Boring dashboards that answer one question

The first screen of a service dashboard should answer the four operational questions before the engineer scrolls. If a dashboard needs three tabs and a query language refresher, it is too slow for incident response.

What lives on the first screen:

• traffic, error rate, and latency over the last 24h with deploy markers
• per-route breakdown to spot which endpoint is responsible
• per-dependency latency to spot when one upstream is slow
• queue depth and worker retry rate, if the service is async

What does not belong on the first screen: pod CPU, garbage collection counters, container restart rates. They're useful once you already suspect the issue is below the application layer, but they waste attention in the first thirty seconds of a page.

Two small habits make dashboards age well: annotate every deploy, and put a links panel at the top with the runbook, the source repo, and the on-call rotation. That single panel removes 80 % of the “wait, where do I look” cost during a real incident.

Observability is part of system design

Treat the baseline as part of the same conversation as retries, timeouts, idempotency, rate limits, and deployment safety. It is not polish you add later when the team has time.

A service that ships without observability is a service the team will be afraid to change. That fear shows up everywhere: longer review cycles, slower deploys, more meetings about “risk.” Wiring the baseline in early is a one-time cost that pays compounding interest in confidence.

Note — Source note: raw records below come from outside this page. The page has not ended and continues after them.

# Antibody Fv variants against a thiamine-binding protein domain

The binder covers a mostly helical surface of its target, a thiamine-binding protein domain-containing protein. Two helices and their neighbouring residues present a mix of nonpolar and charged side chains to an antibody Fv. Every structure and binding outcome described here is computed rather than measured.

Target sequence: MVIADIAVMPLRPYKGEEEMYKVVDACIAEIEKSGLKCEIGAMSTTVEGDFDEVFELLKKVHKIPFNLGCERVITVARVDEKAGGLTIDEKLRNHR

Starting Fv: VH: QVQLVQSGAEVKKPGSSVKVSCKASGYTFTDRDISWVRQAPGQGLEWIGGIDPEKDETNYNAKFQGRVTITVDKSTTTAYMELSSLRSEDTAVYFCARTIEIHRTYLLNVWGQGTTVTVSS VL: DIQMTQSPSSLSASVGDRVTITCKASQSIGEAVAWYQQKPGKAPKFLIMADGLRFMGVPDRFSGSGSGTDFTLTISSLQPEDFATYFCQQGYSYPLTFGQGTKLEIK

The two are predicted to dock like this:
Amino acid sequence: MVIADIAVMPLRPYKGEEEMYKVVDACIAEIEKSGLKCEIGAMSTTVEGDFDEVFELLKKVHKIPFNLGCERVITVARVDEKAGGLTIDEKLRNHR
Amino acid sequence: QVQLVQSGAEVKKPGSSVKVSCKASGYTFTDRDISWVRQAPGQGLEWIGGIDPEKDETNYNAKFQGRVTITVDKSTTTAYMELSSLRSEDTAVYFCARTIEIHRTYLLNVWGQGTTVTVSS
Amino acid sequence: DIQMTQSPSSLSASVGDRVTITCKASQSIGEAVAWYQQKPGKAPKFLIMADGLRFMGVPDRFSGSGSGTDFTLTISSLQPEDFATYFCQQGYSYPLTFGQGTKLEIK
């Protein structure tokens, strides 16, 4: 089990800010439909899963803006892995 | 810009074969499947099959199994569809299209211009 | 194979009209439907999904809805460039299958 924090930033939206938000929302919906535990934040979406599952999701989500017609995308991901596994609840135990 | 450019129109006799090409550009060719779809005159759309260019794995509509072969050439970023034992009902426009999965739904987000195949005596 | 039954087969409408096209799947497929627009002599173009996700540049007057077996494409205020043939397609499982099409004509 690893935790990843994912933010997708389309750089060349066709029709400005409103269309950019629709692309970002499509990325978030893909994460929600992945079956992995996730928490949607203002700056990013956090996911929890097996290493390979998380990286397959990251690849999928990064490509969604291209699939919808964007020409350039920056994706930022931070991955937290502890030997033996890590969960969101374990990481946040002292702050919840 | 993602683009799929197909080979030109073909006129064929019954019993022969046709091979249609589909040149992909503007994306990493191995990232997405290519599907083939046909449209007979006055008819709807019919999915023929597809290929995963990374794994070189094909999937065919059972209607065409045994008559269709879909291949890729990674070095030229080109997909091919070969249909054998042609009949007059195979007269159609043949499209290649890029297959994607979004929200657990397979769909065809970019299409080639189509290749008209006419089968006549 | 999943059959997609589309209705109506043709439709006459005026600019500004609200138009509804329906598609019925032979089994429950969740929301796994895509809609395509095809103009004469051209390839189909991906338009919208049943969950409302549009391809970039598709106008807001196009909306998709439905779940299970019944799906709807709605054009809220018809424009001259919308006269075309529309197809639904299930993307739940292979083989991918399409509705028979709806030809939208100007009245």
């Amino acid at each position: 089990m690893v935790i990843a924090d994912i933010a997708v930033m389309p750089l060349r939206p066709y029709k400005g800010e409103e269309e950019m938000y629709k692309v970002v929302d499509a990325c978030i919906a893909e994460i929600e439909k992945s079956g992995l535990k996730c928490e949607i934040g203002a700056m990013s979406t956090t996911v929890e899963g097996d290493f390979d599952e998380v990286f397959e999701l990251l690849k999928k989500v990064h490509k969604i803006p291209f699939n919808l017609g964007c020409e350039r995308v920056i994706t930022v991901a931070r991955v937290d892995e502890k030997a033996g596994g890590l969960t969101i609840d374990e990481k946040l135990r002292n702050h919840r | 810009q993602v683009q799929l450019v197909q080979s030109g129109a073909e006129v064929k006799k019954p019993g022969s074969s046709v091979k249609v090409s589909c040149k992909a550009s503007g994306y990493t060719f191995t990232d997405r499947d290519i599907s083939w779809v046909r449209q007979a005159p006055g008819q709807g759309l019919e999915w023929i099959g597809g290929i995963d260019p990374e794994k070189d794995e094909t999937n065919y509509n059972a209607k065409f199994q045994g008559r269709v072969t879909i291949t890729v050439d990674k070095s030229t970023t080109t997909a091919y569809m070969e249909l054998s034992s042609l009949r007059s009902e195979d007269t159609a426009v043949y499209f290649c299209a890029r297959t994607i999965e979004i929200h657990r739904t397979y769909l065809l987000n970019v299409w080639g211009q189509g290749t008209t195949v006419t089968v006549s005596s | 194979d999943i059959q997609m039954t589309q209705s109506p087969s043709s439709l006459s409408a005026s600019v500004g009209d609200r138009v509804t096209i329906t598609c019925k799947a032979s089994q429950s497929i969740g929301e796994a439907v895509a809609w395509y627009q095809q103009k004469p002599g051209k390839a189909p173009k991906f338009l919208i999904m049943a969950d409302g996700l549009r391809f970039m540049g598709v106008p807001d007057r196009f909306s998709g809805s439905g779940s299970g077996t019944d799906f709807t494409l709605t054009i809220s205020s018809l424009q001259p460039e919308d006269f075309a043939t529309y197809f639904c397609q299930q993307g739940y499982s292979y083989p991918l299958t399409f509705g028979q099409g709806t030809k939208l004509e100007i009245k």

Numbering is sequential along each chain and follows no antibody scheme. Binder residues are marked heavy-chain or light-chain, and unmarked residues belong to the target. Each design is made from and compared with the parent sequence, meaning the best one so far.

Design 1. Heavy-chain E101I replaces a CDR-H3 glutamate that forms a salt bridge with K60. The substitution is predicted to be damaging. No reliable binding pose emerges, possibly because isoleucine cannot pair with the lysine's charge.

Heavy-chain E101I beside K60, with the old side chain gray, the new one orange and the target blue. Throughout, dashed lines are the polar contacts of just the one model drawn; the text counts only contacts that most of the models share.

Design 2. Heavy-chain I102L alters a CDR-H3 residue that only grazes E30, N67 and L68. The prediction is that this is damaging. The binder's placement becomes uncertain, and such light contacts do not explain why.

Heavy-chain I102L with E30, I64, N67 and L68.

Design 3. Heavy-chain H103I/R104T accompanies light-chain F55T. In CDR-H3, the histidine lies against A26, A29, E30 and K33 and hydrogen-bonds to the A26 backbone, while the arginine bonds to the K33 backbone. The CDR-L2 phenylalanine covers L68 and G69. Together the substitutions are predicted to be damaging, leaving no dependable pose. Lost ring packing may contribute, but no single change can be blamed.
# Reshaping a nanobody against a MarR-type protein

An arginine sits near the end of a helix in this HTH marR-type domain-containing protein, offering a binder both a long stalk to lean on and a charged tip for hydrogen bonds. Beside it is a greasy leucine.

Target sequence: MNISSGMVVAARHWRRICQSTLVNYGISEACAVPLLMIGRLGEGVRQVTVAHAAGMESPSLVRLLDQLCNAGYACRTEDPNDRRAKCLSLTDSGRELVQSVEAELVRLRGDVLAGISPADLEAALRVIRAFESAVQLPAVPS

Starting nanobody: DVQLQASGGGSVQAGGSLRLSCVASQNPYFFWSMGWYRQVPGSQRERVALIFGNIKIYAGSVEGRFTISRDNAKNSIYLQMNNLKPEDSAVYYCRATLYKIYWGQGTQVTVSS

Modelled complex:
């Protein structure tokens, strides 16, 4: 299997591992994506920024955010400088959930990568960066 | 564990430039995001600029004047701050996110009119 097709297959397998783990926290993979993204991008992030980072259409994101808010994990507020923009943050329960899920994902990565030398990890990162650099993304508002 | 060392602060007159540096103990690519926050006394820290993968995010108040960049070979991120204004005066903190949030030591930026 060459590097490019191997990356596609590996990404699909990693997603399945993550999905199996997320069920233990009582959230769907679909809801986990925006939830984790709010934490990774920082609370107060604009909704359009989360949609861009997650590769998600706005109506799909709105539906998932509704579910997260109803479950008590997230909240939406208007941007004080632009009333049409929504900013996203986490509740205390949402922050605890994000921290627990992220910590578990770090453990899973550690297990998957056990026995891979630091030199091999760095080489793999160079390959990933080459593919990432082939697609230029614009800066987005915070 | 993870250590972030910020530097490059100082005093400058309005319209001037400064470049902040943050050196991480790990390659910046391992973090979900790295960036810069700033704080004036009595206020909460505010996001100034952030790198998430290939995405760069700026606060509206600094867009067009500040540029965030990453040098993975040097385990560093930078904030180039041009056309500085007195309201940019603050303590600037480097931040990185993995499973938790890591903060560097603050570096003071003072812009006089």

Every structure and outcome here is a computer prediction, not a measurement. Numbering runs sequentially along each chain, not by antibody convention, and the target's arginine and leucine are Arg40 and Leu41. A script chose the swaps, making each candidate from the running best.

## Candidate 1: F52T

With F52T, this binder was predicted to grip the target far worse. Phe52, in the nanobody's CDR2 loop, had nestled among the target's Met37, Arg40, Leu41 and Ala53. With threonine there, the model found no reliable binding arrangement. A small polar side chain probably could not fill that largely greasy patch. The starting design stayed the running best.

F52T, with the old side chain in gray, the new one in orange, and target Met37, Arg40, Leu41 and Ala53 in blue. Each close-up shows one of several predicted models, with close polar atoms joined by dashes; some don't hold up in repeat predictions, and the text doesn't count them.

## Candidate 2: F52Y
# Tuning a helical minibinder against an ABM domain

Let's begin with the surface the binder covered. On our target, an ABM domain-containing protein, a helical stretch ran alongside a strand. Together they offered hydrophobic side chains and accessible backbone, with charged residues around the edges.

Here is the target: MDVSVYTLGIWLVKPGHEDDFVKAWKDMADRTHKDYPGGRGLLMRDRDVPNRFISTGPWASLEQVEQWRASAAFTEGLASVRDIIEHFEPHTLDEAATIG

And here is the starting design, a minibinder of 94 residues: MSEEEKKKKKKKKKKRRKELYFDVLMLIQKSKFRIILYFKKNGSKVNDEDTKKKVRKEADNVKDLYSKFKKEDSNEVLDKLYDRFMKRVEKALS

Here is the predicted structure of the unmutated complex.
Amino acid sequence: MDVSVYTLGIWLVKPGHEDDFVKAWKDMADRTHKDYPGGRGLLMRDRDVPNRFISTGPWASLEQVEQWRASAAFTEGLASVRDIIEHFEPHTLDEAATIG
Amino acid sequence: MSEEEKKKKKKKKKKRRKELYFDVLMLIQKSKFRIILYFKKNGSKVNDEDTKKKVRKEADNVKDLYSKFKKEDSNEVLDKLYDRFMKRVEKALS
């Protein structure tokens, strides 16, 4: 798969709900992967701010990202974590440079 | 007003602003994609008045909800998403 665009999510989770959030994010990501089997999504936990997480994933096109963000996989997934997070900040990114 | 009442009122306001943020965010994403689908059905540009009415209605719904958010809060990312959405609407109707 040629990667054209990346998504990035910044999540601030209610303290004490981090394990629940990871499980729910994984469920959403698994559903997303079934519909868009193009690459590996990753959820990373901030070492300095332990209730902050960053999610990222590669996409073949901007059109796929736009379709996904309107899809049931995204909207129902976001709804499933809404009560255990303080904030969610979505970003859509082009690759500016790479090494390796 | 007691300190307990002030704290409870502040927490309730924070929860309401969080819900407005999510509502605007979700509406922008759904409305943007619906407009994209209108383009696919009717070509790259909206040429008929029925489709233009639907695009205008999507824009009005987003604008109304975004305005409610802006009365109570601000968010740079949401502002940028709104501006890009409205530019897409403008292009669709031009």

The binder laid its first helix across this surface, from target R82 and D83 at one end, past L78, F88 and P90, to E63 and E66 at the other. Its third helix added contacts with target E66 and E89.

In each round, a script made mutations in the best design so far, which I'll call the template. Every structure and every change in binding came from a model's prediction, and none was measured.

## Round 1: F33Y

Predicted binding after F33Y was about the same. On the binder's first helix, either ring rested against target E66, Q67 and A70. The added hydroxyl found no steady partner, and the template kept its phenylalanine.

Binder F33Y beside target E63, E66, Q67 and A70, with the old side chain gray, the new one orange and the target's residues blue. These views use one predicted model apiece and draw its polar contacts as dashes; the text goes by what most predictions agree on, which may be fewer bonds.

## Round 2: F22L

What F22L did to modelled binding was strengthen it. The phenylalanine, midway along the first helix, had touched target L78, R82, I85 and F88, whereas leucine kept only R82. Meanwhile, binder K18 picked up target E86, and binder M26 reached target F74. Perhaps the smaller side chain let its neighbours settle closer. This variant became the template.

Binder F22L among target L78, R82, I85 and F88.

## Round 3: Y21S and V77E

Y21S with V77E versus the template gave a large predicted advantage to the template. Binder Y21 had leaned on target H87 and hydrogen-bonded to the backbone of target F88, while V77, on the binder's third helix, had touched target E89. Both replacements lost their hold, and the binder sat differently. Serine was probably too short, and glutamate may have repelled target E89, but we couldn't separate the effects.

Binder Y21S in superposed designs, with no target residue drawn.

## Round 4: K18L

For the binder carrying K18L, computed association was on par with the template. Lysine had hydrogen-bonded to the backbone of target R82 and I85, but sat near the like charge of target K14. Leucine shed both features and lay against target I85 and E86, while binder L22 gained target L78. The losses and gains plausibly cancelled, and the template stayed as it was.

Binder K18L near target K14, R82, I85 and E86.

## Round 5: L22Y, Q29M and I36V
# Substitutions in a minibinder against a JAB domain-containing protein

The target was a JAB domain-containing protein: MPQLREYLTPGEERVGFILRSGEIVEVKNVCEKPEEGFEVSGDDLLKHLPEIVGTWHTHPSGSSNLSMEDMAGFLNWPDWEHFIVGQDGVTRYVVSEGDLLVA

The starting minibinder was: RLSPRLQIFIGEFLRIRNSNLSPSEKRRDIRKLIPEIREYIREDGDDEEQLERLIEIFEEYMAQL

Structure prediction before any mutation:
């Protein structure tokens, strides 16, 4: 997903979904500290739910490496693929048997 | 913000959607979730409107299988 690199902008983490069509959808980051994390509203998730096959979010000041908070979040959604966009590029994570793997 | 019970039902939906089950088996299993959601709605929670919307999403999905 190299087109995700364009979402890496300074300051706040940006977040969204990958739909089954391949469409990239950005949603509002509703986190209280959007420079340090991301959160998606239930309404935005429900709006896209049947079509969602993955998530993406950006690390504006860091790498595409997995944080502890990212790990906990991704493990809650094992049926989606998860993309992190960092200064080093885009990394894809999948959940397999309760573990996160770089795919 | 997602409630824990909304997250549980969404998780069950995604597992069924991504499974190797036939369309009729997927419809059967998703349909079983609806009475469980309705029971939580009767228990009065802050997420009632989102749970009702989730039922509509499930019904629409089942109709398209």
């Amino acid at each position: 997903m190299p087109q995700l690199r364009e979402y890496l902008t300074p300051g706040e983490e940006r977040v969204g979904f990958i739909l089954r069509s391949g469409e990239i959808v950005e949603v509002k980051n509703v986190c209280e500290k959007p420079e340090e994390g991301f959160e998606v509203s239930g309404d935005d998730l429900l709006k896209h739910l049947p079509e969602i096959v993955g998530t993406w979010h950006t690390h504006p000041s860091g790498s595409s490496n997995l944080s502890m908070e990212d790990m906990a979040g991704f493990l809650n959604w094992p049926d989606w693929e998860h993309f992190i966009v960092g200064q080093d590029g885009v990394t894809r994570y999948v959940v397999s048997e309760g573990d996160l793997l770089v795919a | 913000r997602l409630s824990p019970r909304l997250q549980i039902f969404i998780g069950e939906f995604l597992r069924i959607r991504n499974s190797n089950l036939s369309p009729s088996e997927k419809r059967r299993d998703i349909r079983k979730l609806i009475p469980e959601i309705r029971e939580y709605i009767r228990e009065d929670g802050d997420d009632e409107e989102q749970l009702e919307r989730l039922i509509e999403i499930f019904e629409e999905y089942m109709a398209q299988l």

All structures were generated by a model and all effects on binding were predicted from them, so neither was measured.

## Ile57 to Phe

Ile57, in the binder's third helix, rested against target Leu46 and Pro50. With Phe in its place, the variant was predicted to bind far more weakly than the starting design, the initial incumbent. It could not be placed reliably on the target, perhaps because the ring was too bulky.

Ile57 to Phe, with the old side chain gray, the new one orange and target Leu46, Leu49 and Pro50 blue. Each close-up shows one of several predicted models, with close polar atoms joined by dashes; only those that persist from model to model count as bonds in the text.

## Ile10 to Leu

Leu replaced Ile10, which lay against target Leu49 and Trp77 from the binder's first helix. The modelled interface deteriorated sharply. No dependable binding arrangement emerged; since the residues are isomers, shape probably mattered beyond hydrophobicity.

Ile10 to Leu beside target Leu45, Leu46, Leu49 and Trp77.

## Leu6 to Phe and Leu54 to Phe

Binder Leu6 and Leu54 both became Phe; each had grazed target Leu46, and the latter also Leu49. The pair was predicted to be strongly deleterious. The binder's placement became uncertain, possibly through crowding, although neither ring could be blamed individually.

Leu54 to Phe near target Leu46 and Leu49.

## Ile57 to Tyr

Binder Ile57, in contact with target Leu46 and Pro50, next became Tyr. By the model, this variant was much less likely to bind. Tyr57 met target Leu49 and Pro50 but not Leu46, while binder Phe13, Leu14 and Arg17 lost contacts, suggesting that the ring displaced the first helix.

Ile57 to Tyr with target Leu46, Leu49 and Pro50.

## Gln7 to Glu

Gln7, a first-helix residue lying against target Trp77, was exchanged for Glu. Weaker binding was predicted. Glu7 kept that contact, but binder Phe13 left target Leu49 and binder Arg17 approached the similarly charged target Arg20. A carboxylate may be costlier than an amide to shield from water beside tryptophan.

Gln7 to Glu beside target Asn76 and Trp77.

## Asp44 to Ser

The standard I care about most: when production gets noisy, can an engineer move from symptom to responsible code path without guessing? If the answer is yes, the service is in a much better operational position than its uptime number alone would suggest.

A system you can observe is a system you can change. Without that, every deploy is a small act of faith.

The pre-launch checklist

Everything above, compressed to a single page. Use it before the service ships, then revisit it every quarter.

• Pick one path. Instrument the business-critical path end-to-end before touching anything else.
• Six metrics. Requests, errors, latency, dependency latency, queue depth, retries. Then stop.
• Templated routes. Always /users/:id, never /users/12345. Cardinality survives.
• SLO-shaped buckets. Choose histogram buckets around your real targets, not the defaults.
• Structured logs. JSON. requestId, route, method, service. Always.
• Request id flows. Header in, header out, attached to every log and span.
• Trace boundaries. HTTP, DB, queues, third parties. Sample, don't starve.
• Symptom alerts. 5xx, p95, queue lag. Sustained, not spiky. CPU is not a page.
• Linked runbook. Every alert points to a dashboard and a paragraph of guidance.
• Above-the-fold. A handful of tiles answer the four questions before any scrolling.
• Deploy markers. Annotate every deploy on every service dashboard. Cheap, decisive.
• Definition of done. Observability ships with the service. Not in a follow-up ticket.